Usines Cottes : grève pour la réunion de la dernière chance

La Dépêche, 7 août 2014 :

Le Fossat (09) : L’ambiance s’annonce tendue, ce jeudi matin, du côté du site Usines Cottes, au Fossat. Alors que doit se tenir la dernière séance de négociations autour du plan de sauvegarde de l’emploi, qui prévoit vingt-six licenciements, la CGT, avec le soutien de Force ouvrière et de la CFDT, appelle les salariés à un mouvement de grève.

Un mouvement social, qui doit également se dérouler sur le site de Saint-Estève (Pyrénées-Orientales), décidé alors que la direction du groupe Vandemoortele, qui avait pourtant accepté de discuter sur le projet alternatif porté par la CGT, a refusé, ce mardi, d’aller plus avant dans les négociations et a, indique Rabbah Seddiki, «claqué la porte des discussions avec la Dirrecte de l’Ariège».

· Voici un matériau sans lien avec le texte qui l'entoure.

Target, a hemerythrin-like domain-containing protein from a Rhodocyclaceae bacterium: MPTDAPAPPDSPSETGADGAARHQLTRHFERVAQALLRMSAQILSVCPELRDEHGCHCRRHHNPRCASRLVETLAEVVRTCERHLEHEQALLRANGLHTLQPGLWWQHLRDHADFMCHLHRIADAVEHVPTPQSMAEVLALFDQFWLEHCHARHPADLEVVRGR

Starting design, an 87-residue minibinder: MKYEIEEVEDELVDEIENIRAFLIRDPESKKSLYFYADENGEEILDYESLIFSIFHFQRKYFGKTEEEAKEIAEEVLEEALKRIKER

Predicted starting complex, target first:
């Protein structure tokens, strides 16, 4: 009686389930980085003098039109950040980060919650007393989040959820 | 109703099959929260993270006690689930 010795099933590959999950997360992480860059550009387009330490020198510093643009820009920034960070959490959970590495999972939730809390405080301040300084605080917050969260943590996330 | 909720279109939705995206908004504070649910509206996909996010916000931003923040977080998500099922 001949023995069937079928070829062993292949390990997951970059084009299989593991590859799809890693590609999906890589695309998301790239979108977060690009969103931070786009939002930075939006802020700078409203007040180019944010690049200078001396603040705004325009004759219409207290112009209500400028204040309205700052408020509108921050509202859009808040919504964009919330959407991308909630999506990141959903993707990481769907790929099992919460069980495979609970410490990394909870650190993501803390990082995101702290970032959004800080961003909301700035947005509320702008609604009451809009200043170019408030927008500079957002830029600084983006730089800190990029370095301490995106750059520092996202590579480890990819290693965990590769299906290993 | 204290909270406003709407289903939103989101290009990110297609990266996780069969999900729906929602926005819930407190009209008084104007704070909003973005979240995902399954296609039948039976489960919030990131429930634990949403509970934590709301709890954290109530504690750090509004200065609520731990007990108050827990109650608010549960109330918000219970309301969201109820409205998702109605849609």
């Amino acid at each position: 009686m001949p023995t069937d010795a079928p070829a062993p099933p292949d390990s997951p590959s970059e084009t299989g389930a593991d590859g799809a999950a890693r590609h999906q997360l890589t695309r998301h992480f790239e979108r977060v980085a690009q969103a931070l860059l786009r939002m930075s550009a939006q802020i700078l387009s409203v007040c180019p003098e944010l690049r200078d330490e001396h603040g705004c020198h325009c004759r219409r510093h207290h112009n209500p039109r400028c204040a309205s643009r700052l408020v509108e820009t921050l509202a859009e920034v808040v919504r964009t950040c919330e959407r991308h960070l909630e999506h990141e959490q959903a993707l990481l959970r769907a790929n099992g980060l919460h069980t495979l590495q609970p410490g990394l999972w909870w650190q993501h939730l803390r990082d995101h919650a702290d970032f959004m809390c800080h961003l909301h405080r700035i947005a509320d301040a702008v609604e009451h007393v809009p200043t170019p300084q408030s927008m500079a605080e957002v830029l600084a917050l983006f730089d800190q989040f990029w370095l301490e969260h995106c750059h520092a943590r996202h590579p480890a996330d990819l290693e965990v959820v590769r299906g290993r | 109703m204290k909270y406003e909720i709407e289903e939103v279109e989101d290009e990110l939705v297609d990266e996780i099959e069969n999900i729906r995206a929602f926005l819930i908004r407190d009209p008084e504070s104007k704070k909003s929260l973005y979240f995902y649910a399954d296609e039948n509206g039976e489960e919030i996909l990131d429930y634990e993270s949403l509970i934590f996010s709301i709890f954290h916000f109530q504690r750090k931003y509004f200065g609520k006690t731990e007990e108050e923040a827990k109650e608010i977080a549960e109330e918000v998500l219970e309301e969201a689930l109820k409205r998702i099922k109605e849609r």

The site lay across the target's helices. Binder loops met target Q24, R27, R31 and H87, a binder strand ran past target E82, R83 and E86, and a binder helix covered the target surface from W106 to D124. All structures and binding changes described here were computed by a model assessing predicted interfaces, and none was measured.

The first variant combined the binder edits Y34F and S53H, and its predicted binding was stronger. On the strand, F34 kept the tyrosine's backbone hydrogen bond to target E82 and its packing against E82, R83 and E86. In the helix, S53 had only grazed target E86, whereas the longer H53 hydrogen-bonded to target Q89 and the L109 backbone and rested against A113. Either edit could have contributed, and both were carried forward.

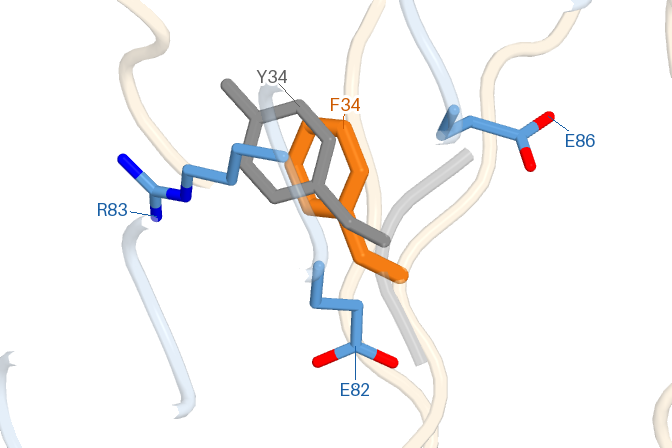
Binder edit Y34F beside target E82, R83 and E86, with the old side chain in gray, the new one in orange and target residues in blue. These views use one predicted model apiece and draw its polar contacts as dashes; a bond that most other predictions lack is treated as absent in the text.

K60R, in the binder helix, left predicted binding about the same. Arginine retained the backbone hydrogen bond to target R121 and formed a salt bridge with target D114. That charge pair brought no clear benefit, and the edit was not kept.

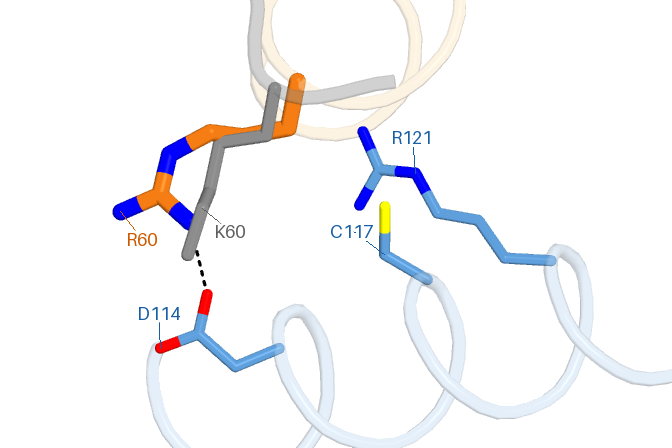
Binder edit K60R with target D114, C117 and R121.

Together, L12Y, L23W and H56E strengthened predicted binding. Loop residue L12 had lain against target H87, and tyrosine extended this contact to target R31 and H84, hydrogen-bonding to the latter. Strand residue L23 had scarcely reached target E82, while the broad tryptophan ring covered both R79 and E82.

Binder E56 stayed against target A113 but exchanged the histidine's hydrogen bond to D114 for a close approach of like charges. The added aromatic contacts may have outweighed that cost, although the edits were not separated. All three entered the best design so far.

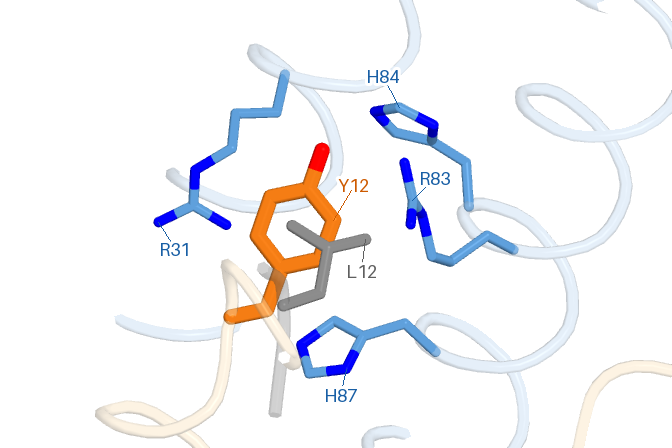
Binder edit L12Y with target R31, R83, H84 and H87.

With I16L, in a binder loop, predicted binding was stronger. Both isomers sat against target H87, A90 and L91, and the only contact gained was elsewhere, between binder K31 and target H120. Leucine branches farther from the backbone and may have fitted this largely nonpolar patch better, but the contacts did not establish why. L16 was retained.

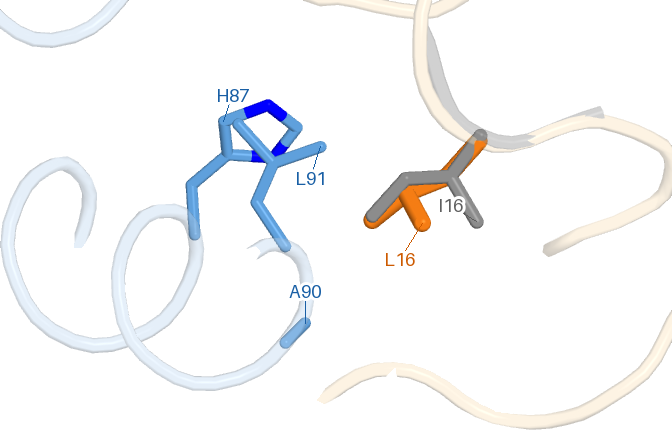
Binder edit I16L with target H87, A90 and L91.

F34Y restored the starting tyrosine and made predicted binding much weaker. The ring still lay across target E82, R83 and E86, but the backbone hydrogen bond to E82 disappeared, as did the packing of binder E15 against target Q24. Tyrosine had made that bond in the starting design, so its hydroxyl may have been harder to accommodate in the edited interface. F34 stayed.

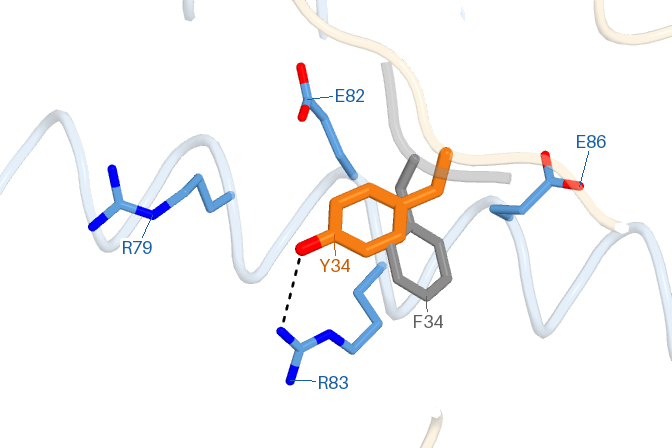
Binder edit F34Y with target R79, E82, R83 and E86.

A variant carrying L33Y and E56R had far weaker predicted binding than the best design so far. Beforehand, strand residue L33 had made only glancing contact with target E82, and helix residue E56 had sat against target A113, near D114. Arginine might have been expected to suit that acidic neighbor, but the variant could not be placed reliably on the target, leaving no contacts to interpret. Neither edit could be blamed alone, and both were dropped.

Motif du revirement de la direction, selon le secrétaire du comité central d’entreprise : «Son refus de participer au financement du plan de formation des salariés que nous avons présenté dans le cadre de notre projet alternatif aux vingt-six licenciements secs». Au départ, il avait été établi que le groupe Vandemoortele participe à la formation des salariés pendant un an à hauteur d’un tiers de la somme globale.

Suite à un premier refus de sa part, la CGT a activé plusieurs leviers, notamment le président du Sénat Jean-Pierre Bel et le conseil régional de Midi-Pyrénées, afin que le ministère du Travail se saisisse du dossier.

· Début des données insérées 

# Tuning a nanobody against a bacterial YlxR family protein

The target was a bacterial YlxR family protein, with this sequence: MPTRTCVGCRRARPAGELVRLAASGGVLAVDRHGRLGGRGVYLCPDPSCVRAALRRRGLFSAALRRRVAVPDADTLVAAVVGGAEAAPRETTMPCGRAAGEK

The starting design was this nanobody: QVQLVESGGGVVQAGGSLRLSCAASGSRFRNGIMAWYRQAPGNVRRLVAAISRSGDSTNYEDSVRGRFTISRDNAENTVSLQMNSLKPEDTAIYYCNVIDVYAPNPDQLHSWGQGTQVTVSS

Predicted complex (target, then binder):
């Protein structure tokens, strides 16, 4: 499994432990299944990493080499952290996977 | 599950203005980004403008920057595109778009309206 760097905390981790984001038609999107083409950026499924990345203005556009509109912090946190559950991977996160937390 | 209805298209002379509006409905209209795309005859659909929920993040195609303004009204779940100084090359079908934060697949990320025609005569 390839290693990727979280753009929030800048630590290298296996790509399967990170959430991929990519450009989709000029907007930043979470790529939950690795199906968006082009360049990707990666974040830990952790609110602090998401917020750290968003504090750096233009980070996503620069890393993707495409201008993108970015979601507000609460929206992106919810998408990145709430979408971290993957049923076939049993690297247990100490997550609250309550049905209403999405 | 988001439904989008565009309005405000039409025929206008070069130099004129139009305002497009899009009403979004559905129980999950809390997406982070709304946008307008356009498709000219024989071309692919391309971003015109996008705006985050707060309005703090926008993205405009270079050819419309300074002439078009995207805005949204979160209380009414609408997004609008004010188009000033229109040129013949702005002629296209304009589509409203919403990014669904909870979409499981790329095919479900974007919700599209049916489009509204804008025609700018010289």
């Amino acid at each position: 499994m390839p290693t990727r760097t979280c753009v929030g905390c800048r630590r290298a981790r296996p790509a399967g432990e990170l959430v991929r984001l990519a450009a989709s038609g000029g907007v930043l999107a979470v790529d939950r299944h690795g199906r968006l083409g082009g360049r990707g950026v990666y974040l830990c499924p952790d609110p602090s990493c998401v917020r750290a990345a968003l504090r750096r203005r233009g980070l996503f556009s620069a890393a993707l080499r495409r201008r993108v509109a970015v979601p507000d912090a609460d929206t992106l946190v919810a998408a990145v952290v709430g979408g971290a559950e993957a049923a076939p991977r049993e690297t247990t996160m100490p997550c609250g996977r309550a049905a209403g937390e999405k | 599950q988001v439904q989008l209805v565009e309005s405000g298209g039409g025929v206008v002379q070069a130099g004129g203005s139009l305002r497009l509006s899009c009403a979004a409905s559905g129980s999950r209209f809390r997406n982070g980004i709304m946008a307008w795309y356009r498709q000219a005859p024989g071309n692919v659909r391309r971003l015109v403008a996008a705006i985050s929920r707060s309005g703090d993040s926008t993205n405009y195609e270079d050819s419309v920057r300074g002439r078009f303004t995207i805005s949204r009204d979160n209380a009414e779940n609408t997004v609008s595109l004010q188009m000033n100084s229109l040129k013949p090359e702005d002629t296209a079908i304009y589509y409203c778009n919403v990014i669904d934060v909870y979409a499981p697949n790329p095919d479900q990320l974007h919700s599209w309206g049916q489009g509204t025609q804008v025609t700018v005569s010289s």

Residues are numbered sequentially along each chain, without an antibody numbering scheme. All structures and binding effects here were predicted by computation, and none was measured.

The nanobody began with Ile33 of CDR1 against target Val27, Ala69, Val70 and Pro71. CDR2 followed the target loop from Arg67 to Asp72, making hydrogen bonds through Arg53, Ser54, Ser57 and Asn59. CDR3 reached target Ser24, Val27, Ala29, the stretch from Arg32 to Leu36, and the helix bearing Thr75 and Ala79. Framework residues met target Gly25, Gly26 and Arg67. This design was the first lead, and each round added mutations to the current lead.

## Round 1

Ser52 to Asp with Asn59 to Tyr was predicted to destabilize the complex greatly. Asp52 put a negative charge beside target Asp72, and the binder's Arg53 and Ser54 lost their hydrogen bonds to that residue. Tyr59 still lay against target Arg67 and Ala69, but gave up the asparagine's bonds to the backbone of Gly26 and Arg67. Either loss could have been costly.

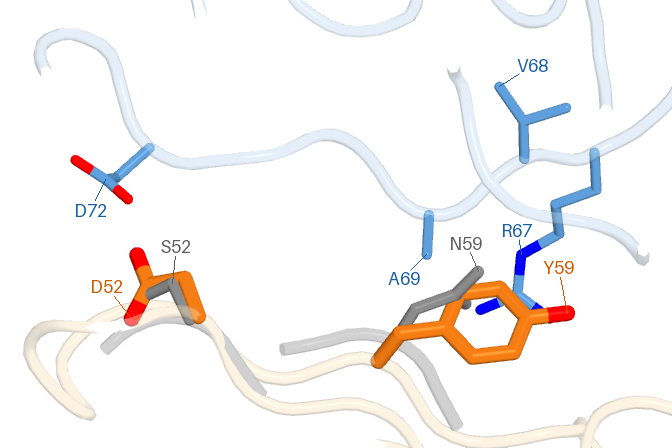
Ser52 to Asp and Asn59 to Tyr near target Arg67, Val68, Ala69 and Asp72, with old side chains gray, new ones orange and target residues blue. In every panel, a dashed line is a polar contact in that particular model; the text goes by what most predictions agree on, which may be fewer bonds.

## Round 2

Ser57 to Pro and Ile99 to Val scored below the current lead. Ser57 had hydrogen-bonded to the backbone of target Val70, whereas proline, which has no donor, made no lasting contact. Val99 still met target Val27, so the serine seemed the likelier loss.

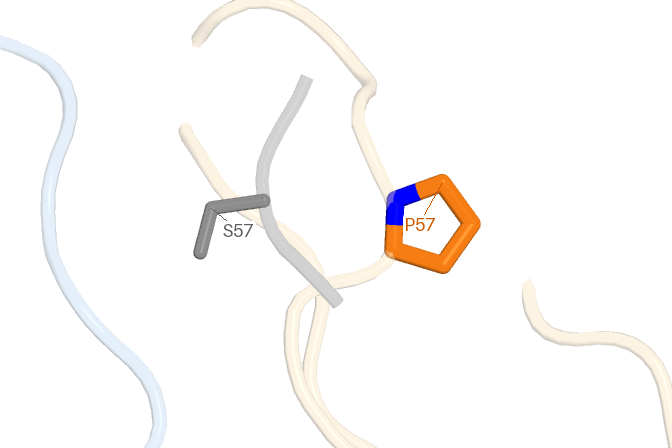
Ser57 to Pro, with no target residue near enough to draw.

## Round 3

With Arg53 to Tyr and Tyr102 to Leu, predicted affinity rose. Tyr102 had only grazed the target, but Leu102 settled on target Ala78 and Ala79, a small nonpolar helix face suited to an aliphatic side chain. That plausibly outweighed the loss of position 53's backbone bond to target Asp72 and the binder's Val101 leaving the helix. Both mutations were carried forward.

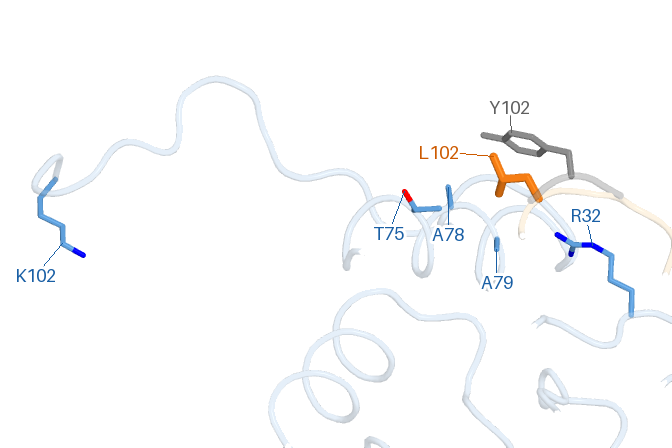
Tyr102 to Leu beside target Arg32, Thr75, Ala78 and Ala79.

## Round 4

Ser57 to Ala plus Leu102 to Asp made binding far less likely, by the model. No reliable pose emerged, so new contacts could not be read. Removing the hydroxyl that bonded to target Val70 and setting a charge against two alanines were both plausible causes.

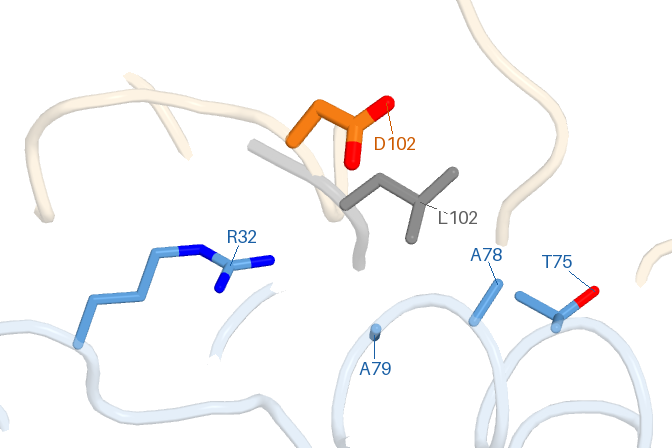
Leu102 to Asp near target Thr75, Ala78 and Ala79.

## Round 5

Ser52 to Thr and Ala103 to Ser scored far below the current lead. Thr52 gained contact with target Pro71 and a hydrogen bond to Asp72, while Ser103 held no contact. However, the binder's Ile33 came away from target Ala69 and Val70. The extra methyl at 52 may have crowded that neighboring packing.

Si les négociations n’aboutissent pas, le PSE s’appliquera dès vendredi

Ce qui a été fait puisque le cabinet du ministre François Rebsamen a mandaté la direction générale de l’emploi et de la formation professionnelle (DGEFP) pour qu’elle fournisse, selon la CGT, des «marges de manœuvres supplémentaires» à la Dirrecte 09 dans le cadre de ses négociations avec la direction de Vandemoortele. Pour faire simple : la rencontre de ce mardi visait à demander au groupe industriel un financement moindre que ce qui était prévu au départ. Mais la Dirrecte s’est retrouvée face à un nouveau «niet»…

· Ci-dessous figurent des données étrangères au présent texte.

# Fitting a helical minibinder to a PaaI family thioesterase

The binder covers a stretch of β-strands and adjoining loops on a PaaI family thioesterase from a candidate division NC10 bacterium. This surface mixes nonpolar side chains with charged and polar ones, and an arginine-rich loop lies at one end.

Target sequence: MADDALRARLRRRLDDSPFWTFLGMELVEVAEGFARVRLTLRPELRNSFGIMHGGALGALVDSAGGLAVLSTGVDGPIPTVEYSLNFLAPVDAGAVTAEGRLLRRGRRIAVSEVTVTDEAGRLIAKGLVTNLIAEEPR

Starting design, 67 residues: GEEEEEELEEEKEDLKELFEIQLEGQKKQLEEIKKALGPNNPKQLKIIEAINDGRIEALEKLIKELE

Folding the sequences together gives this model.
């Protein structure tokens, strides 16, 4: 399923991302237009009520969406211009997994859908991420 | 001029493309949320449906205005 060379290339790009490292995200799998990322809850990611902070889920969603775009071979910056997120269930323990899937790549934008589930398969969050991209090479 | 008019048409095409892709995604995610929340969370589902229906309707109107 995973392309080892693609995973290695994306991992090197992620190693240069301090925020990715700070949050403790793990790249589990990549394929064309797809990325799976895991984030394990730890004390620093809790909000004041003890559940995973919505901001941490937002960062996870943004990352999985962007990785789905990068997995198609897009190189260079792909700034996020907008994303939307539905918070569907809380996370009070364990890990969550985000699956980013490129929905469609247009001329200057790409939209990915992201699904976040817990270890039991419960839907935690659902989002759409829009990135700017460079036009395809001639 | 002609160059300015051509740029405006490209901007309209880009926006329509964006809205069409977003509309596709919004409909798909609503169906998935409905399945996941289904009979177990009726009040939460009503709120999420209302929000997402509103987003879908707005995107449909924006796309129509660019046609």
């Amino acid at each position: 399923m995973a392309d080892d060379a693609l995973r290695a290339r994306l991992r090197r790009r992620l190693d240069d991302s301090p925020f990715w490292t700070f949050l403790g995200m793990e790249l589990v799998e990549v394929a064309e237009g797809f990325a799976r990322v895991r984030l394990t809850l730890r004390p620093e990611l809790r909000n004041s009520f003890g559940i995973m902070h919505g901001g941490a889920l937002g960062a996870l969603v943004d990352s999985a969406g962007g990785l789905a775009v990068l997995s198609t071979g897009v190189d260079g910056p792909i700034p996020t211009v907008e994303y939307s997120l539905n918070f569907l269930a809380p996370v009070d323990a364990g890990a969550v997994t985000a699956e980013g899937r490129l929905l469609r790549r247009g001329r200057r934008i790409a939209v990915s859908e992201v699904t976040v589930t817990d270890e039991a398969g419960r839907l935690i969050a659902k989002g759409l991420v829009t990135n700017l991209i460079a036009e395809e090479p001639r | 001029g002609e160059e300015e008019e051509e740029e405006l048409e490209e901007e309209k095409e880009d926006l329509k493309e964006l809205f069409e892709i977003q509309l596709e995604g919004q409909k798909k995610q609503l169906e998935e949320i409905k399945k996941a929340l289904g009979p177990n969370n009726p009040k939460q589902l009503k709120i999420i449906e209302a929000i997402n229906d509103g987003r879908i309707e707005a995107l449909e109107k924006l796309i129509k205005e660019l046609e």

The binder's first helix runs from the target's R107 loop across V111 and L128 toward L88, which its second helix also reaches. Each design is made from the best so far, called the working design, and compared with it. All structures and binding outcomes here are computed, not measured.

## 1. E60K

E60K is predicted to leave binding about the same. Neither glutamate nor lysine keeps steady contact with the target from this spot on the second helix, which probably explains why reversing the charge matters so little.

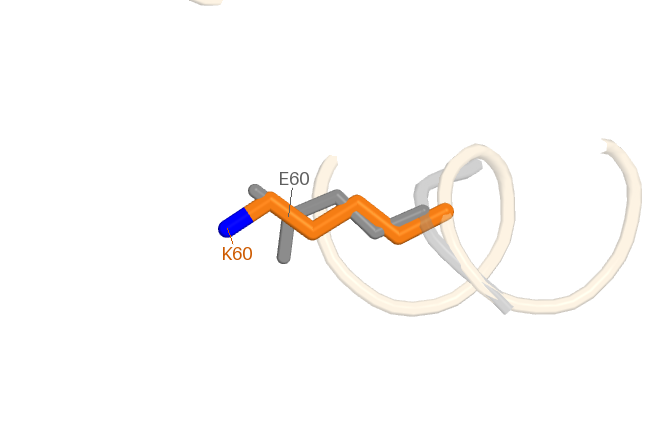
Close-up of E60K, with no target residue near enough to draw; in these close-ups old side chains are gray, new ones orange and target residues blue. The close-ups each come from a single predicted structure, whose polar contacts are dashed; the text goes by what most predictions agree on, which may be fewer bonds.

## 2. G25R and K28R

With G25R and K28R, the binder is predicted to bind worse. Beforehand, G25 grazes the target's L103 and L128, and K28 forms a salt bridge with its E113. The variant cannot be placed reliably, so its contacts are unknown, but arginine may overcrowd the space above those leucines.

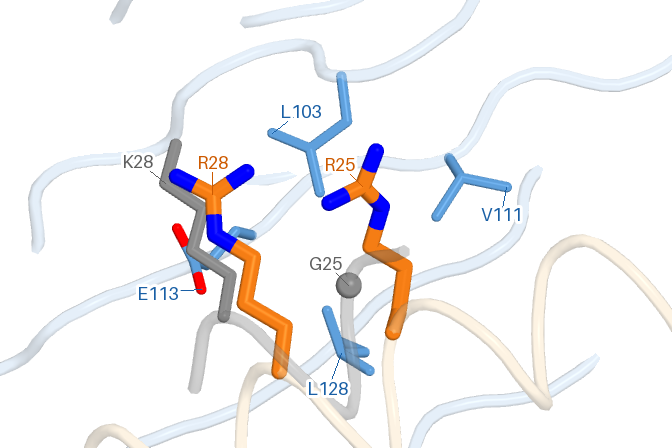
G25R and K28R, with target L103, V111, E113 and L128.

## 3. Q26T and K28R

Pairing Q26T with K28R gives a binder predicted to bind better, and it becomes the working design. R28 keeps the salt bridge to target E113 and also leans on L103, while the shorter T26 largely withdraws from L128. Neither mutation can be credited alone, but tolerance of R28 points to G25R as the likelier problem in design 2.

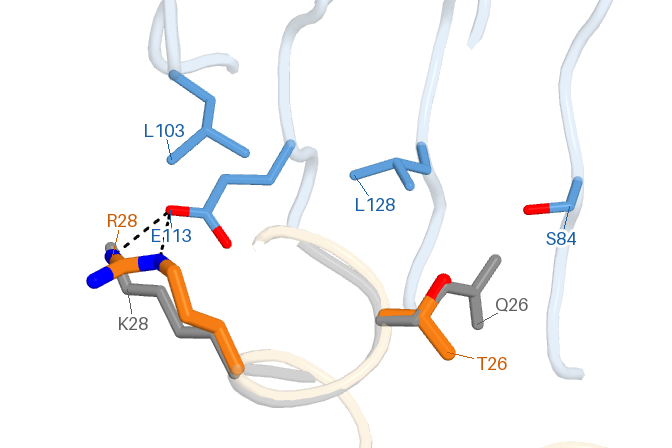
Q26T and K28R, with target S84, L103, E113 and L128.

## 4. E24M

«Alors que le plan s’appelle plan de sauvegarde de l’emploi, le groupe Vandemoortele est capable d’apporter 1,7 million d’euros pour licencier 26 emplois et 0,00 euro pour sauvegarder !», enrage la CGT qui compte également sur une forte mobilisation de la population, ce jeudi matin. Une réunion de la dernière chance puisque si les négociations n’aboutissent pas d’ici ce soir, le PSE, et donc les vingt-six licenciements, s’appliquera dès ce vendredi.